Of indescribable linguistic beauty, elegance and complexity, Shakespeare's sonnets owe their timeless appeal to their supreme compositional values, the universality of their themes, and their keen insights into the human heart and soul; as much as their transcendence of the era's poetic conventions which, following Petrarch, heavily idealized the addressee's qualities: a form new and exciting twohundred years earlier, but encrusted in cliche in the late 1500s. Indeed, Shakespeare's "Dark Lady" Sonnet #130 owes its particular fame to its clever puns on that very style, which went overboard with references to its golden-haired, starry- (beamy-, sparkling, sunny-) eyed, cherry- (strawberry-, vermilion-, coral-) lipped, rosy- (crimson-, purple-, dawn-) cheeked, ivory- (lily-, carnation-, crystal-, silver-, snowy-, swan-white) skinned, pearl-teethed, honey- (nectar-, music-) tongued, goddess-like objects. "My mistress' eyes are nothing like the sun;" the Bard countered, proceeded to describe her breasts as "dun," her hair as "black wires," and her breath as "reek[ing]," and denied her any divine or angelic attributes. "And yet," he concluded: "by heaven, I think my love as rare As any she belied with false compare."

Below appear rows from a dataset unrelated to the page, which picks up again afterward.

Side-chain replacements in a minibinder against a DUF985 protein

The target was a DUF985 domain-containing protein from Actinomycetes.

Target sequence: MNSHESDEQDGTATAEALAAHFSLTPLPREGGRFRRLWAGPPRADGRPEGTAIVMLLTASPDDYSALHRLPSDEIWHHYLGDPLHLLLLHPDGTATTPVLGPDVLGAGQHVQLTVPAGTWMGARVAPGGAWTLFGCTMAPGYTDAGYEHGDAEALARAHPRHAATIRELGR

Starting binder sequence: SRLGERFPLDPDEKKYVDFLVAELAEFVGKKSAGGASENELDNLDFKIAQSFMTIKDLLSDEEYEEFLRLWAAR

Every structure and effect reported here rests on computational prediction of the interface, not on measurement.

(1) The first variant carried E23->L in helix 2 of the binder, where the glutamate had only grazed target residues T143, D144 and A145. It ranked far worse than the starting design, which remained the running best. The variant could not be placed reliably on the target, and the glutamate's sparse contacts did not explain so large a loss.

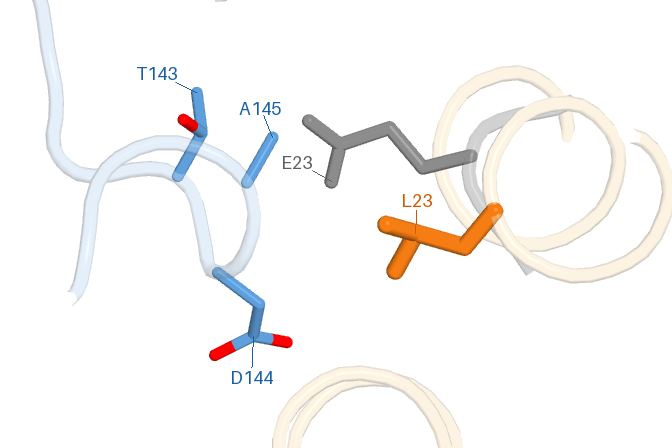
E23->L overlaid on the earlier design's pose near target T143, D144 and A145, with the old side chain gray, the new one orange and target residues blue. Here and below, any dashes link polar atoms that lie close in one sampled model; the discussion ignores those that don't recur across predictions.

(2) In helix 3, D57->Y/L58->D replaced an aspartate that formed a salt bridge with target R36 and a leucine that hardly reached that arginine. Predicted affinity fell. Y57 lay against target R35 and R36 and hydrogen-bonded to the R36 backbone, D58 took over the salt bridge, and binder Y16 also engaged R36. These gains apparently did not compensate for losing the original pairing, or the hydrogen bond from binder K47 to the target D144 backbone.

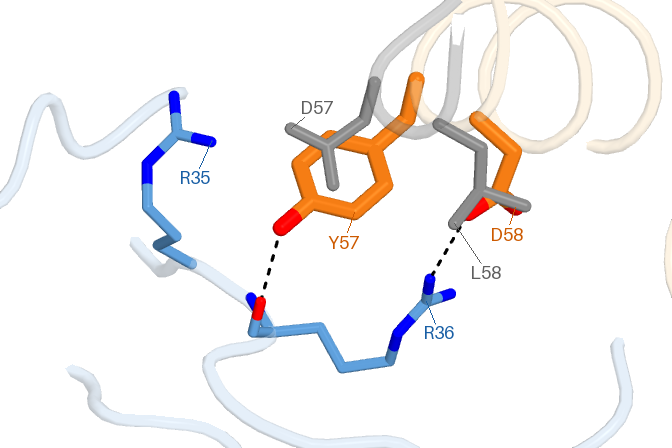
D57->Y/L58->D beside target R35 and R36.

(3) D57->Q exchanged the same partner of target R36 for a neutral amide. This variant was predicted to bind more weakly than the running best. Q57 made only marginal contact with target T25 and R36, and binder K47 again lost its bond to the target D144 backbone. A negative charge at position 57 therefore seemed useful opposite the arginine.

Arguably, Shakespeare's very choice of addressees (a young man -- also the subject of the famously romantic #18: "Shall I compare thee to a summer's day;" the first of several sonnets promising his immortalization in poetry -- as well as the "Dark Lady," in turn introduced under the notion "black is beautiful" in #127) itself suggests a break with tradition; and compared to his contemporaries' poetry, even the equally-famous #116's on its face rather conventional praise of love's constancy ("Let me not to the marriage of true minds admit impediments"), echoed in the poet's vow to vanquish time in #123, sounds fairly restrained. But ultimately, Shakespeare's sonnets -- like his entire work -- simply defy categorization. They are, as rival Ben Jonson acknowledged, written "for all time," just as the Bard himself immodestly claimed:

'Gainst death and all oblivious enmity
Shall you pace forth; your praise shall still find room
Even in the eyes of all posterity
That wear this world out to the ending doom.